***** Information
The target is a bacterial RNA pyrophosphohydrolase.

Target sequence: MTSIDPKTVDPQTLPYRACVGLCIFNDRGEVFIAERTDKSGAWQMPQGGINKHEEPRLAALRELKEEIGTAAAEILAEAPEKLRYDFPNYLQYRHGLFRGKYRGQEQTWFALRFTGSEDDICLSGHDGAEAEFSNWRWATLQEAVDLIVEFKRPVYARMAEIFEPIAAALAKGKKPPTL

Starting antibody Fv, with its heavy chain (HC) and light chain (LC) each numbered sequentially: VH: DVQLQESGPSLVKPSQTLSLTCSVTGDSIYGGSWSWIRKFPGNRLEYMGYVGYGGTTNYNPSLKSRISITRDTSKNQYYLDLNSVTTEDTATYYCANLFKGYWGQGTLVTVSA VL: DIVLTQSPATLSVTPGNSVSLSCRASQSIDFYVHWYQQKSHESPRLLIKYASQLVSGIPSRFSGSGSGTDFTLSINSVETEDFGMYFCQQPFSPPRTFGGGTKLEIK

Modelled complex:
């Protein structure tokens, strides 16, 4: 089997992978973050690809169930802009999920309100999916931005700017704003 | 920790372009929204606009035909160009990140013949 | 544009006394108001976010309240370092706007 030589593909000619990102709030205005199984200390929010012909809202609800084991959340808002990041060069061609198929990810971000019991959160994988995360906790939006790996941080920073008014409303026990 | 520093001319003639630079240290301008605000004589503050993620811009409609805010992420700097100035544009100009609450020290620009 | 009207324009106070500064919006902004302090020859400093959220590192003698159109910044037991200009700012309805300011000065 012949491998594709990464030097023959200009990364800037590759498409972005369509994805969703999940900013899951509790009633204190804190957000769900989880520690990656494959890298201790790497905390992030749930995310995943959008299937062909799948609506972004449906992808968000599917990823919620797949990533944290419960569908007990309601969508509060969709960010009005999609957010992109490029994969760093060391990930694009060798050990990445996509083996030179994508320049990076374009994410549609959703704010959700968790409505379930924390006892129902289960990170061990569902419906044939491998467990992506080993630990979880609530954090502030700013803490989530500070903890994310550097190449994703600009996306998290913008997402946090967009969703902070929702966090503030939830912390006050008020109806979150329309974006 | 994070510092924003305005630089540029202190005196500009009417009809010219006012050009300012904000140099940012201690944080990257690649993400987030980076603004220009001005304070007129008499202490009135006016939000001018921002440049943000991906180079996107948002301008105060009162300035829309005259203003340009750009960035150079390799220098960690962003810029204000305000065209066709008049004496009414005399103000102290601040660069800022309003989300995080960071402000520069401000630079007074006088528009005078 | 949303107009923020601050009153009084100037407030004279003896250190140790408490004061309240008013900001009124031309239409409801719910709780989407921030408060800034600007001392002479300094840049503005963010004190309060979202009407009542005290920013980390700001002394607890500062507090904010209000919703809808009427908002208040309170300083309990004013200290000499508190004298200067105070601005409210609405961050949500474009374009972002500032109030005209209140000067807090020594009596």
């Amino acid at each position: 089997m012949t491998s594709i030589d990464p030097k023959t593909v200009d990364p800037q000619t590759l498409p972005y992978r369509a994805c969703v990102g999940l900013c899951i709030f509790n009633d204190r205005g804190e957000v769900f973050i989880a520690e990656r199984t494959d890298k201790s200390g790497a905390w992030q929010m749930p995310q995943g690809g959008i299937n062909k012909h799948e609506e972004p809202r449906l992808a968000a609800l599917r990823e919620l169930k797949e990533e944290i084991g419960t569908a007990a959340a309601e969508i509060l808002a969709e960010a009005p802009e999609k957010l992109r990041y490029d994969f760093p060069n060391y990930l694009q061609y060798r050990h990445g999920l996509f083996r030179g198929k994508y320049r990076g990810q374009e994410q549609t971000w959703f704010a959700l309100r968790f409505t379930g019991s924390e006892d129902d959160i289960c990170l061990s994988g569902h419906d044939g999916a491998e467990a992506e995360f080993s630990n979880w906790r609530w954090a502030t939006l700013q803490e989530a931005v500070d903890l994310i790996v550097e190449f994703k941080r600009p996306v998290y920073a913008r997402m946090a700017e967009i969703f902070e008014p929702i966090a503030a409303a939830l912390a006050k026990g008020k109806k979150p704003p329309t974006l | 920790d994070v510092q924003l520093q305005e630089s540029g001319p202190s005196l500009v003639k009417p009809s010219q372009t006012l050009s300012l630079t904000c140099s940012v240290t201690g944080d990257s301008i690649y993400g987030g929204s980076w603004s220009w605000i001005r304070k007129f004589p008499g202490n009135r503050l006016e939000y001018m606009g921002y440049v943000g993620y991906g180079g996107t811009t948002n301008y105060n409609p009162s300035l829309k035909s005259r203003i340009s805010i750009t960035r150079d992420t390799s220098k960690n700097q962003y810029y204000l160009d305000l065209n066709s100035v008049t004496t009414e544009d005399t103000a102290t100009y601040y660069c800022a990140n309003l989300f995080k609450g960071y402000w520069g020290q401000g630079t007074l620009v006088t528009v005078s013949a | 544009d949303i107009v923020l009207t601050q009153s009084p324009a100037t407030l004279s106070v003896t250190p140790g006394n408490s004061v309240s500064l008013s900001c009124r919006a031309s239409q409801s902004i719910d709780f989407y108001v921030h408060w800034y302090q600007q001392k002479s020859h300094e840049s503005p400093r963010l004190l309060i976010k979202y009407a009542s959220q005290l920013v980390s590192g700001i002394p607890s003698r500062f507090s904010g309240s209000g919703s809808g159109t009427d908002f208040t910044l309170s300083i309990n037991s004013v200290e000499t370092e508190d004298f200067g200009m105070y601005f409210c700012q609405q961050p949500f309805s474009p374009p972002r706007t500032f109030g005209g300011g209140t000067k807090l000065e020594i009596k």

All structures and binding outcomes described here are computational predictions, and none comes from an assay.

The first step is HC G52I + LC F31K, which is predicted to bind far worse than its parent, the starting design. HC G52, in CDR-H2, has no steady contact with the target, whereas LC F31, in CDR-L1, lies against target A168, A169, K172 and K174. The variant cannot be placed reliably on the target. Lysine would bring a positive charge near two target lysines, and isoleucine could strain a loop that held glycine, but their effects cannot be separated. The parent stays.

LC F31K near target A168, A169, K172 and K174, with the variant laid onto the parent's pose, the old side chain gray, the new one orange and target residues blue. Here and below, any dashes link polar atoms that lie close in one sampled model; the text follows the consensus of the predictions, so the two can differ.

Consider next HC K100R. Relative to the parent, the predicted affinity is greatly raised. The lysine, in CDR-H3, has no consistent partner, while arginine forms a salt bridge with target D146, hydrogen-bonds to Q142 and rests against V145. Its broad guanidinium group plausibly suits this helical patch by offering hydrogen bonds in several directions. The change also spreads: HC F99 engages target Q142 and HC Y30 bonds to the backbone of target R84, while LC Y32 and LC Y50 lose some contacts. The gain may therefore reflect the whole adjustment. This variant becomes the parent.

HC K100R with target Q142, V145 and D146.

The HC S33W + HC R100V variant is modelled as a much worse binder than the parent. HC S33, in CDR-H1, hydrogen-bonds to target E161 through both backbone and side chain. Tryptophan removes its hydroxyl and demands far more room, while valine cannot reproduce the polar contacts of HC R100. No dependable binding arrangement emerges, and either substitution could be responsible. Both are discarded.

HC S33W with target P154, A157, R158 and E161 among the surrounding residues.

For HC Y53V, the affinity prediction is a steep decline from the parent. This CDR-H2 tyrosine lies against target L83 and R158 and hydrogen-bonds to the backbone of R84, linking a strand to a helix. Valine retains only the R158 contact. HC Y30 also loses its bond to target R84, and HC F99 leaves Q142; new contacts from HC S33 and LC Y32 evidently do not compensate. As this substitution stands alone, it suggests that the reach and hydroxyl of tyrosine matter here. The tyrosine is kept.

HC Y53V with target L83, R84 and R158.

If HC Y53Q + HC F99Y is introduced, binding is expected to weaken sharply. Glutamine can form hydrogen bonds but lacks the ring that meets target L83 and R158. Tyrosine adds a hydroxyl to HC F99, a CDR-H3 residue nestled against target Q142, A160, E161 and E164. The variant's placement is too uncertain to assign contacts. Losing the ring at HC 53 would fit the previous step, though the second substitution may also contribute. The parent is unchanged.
**********
__Exercise__.
Your task is to copy each line of the entries that includes the word "residues".

__Answer__.
LC F31K near target A168, A169, K172 and K174, with the variant laid onto the parent's pose, the old side chain gray, the new one orange and target residues blue. Here and below, any dashes link polar atoms that lie close in one sampled model; the text follows the consensus of the predictions, so the two can differ.
HC S33W with target P154, A157, R158 and E161 among the surrounding residues.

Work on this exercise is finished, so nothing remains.